2. An injector according to claim 1, characterized in that the guide pin (17) by the in the valve chamber (29) prevailing pressure against the upper housing part (25) and thereby held in position.

3. Injector according to claim 1, characterized in that between the guide pin (17) and the upper housing part (25) at least one further component (53) is received, wherein the guide pin (17) against the further component (53) is provided and by this pressure force, the further component (53) is placed against the upper housing part (25), whereby the further component (23) is held in its position.

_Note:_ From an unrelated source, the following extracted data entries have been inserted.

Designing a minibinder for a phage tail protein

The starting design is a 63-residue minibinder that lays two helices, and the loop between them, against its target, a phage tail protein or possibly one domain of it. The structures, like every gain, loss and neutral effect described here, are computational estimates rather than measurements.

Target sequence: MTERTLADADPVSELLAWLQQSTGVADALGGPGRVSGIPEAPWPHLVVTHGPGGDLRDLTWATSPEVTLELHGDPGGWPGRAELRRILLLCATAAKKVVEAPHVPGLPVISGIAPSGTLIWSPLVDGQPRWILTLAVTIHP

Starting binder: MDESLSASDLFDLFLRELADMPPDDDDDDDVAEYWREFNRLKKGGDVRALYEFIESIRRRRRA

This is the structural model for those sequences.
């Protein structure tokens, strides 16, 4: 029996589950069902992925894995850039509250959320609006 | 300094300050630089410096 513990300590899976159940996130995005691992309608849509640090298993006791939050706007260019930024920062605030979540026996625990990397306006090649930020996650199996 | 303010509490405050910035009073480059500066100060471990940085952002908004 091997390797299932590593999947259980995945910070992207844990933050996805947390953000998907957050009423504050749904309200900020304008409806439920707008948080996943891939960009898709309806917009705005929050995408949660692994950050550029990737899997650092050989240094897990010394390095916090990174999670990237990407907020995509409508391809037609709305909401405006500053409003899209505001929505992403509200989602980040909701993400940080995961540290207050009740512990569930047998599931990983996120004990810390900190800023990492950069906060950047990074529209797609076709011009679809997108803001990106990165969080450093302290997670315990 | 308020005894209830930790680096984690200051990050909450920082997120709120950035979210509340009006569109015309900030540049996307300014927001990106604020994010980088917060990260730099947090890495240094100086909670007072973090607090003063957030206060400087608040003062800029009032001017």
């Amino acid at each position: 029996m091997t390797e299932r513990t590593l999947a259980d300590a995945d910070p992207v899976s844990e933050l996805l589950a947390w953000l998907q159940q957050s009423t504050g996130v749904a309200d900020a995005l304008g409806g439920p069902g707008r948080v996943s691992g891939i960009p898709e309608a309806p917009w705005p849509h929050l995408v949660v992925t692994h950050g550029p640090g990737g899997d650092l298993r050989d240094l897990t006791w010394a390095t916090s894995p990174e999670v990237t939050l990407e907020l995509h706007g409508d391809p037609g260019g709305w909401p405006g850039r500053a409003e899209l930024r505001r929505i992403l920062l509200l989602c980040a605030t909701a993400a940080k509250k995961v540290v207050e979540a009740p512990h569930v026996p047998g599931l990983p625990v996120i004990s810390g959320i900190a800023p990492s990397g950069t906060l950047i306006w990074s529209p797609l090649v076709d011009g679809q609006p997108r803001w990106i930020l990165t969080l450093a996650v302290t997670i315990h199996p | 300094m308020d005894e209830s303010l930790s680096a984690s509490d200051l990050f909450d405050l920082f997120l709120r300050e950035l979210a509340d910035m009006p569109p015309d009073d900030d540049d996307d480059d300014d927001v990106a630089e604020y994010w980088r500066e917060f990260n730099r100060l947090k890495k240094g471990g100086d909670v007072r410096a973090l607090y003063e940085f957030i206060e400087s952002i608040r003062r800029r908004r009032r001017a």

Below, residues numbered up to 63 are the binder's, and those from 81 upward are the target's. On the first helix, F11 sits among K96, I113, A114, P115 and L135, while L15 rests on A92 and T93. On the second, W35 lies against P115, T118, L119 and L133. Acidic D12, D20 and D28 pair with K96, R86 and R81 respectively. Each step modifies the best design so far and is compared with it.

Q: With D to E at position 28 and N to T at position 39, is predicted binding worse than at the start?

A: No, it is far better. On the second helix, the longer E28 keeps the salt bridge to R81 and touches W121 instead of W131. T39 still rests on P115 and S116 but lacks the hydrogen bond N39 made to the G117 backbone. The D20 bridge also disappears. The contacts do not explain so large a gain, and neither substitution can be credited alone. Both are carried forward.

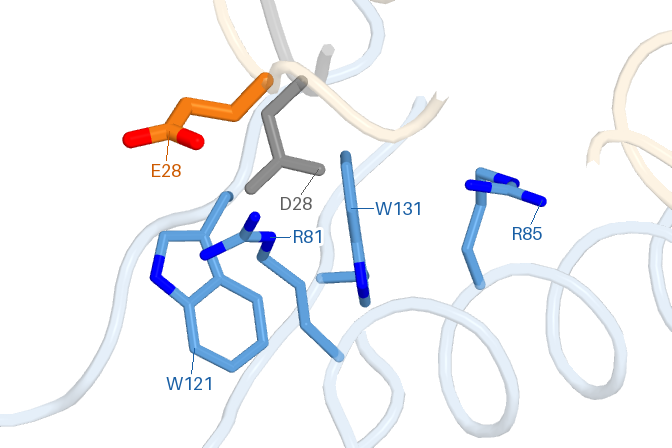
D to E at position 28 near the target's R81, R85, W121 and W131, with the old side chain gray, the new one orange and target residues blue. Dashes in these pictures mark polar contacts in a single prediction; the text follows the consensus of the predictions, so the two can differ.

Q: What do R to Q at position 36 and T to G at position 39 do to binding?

4. An injector according to claim 1 or 2, characterized in that on the guide pin (17) an extension (21) is formed, which is provided with one side against the upper housing part (25) and on the other side of a designed as a compression spring spring element ( 49) which is received between the extension (21) and the valve piston (9).

5. An injector according to one of claims 1 to 4, characterized in that the control valve (1) is magnet-actuated and on the valve tappet (9) an armature (35) of the solenoid-operated control valve (1) is formed.

6. Injector according to one of claims 1 to 5, characterized in that on the valve tappet (9) an annular closing element (11) is formed.

7. An injector according to one of claims 1 to 5, characterized in that the diameter of the bore (15) in the valve tappet (9) and the inner diameter of the annular closing element (11) are approximately equal.

8. Injector according to claim 6 or 7, characterized in that the annular closing element (11) on the valve tappet (9) is designed as a sealing surface, which in a

Valve seat (13) can be placed.

9. Injector according to one of claims 6 to 8, characterized in that the valve seat (13) is designed as a flat seat, conical seat or ball seat.

10. Injector according to one of claims 6 to 9, characterized in that the annular closing element (11) has a conical sealing surface and the valve seat (13) is designed as a spherical surface.